2. Why are the laowais so ga-ga?
a. Why are the foreign media working up so high a frenzy over this? Don’t they know they can’t impose their will on China, if Chinese don’t want to change themselves?
b. Of course the foreigners care, because that’s in the core of their value system. Without them being ga-ga over this, the situation in China would be worse.
c. Worse. Hmm. Really? That’s very conceited. Do they want to repeat Iraq in China?
d. And who says free speech is essential to an acceptable society? Look at Singapore. Look at all the democracies that can’t feed their own people. Press freedom is not the most urgent issue in China.
e. What’s the urgent issue in China then? Without press and political freedom, none of China’s current major problems can be solved satisfactorily.
3. Do Chinese care?
a. The average Chinese I know doesn’t. Of course we can always argue about my sample size, and the predisposition in my observation.
b. But if given the chance (free speech in education and public discourse), would Chinese cherish the freedom then?
c. And why do we care about the “average” Chinese? Every individual deserves the full human rights declared in the UN charter.
d. That’s just a pipe dream! People want to make their lives better first.
And on it goes. My very favorite bullet comes at the very end:
Change has to happen. But the Chinese have to figure it out themselves. The foreign media can continue to go ga-ga over this. Will all the media attention serve much purpose beyond acting as the fad of the day though? I wonder.

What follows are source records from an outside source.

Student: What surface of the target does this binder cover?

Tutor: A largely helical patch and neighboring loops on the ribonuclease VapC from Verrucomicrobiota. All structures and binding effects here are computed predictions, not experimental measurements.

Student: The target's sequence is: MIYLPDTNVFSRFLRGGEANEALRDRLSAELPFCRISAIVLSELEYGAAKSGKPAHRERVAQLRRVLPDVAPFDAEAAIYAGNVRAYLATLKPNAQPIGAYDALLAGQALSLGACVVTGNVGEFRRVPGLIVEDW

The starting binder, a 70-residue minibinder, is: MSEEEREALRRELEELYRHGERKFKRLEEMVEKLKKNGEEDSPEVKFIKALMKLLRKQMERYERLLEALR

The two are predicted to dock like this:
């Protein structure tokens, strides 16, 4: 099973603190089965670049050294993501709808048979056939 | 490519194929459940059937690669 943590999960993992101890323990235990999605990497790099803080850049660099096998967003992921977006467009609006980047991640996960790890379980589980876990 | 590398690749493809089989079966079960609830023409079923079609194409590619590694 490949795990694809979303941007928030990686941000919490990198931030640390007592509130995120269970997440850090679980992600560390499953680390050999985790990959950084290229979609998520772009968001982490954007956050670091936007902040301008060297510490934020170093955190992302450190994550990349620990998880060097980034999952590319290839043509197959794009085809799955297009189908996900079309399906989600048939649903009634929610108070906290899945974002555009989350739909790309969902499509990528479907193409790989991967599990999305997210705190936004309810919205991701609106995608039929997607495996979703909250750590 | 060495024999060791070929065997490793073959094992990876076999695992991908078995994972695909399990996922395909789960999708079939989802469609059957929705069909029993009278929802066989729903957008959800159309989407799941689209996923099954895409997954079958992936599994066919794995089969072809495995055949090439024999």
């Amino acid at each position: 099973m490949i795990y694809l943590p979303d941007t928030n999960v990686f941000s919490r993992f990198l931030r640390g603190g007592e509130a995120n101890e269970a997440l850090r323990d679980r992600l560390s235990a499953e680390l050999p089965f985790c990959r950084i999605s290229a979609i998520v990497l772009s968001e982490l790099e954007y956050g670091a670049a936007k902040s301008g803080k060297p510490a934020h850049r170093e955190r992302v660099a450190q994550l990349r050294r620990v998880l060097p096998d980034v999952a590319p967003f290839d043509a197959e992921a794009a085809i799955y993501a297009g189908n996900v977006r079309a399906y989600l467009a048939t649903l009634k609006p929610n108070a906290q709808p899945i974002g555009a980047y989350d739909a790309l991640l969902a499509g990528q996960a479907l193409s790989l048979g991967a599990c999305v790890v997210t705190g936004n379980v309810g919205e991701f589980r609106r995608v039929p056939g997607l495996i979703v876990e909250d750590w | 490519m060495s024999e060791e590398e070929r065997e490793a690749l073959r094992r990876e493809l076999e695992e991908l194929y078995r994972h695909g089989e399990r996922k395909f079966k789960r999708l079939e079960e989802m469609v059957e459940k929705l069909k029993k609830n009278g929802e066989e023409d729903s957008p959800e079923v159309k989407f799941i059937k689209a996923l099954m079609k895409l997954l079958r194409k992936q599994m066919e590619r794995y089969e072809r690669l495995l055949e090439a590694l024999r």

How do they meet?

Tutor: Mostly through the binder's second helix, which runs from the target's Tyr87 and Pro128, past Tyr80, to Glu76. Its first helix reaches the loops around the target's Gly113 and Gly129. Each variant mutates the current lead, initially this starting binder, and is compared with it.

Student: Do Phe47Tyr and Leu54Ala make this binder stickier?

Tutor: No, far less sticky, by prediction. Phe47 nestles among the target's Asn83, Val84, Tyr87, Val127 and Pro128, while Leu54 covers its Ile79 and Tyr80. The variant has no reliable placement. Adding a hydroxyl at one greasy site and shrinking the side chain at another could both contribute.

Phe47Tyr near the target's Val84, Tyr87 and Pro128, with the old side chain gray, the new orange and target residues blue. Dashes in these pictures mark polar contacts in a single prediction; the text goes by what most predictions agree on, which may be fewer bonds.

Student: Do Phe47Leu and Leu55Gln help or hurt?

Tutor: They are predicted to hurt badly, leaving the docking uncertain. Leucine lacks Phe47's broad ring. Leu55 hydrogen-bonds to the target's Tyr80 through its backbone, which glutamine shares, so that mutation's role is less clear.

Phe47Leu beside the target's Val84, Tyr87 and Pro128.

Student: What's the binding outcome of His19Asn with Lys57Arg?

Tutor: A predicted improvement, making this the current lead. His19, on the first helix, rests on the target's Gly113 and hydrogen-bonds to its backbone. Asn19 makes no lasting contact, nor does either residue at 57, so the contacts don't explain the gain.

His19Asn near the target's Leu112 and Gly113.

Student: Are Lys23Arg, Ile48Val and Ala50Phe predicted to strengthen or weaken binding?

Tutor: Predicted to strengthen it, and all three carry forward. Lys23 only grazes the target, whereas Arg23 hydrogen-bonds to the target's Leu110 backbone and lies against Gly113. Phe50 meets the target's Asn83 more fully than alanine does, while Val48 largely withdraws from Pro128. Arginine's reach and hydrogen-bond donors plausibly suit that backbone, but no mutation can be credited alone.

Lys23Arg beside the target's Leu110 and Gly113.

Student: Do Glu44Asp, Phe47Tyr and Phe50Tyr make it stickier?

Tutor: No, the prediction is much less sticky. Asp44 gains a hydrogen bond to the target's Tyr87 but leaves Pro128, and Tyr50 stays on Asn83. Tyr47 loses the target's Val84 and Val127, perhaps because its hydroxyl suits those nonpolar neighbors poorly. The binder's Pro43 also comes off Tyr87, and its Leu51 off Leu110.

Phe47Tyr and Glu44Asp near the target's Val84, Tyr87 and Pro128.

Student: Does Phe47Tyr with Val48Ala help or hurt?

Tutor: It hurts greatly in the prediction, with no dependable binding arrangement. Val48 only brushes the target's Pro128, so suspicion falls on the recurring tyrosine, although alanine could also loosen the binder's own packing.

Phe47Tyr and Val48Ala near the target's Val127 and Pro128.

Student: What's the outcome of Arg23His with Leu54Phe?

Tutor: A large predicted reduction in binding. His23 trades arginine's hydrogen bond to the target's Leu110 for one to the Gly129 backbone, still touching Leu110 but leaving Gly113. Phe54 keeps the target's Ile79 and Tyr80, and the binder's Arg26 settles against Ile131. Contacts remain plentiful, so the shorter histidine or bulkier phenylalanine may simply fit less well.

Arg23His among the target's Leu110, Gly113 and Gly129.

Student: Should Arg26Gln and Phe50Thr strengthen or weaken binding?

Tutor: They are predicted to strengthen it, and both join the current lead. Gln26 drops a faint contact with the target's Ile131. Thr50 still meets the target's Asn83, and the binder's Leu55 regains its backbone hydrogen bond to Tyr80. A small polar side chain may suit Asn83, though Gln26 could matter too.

Although it’s just one of many bullets, I strongly suspect it reflects the blogger’s opinion (at least before he suddenly found himself the guest of the system’s hospitality). It’s an interesting question: How excited should we (foreigners) get about China’s Internet censorship when the Chinese people, the alleged victims, are nearly unanimously complacent about a problem that to them doesn’t exist?
I don’t have answers. From 2002 to 2006 I was apoplectic outspoken on this issue. And then…. Well, when you live here long enough and you actually talk to the people your defending and fighting for, your perspective can change. Not about censorship: it’s always bad, and in China it has brutal and evil consequences. But you realize that if there’s going to be change, it’s going to have to come from within China. Hyperventilating about the censorship may feel soothing, and sometimes it seems like an entire cottage industry has sprung up, fueled by stories about blocked blogs and the latest censorship tools. God knows, I’ve contributed enough fuel myself, starting six years ago almost to the day. (I believe this was the first blog post about China’s blogspot ban, which was to remain in effect for half a decade.) And we should keep up the complaints and the noise and not let the world forget – and not let the CCP forget that the world is watching.
But. But we can’t distort what the actual situation is in China. 99.9 out of 100 people here will tell you this is not a problem to them, and even to those who see it as such, it does not rank high on their list of urgent needs. And, again, the breast-beating of “gaga foreigners” will not swing the pendulum over to the side of enlightenment. That’s something the Chinese people will need to make happen, though I will keep urging them on from the sidelines. And just as in the good old days, I still decry the foreign companies who got rich making the technology possible. This insidious system is China’s; it’s a shame the fingerprints of companies from the developed world are all over it.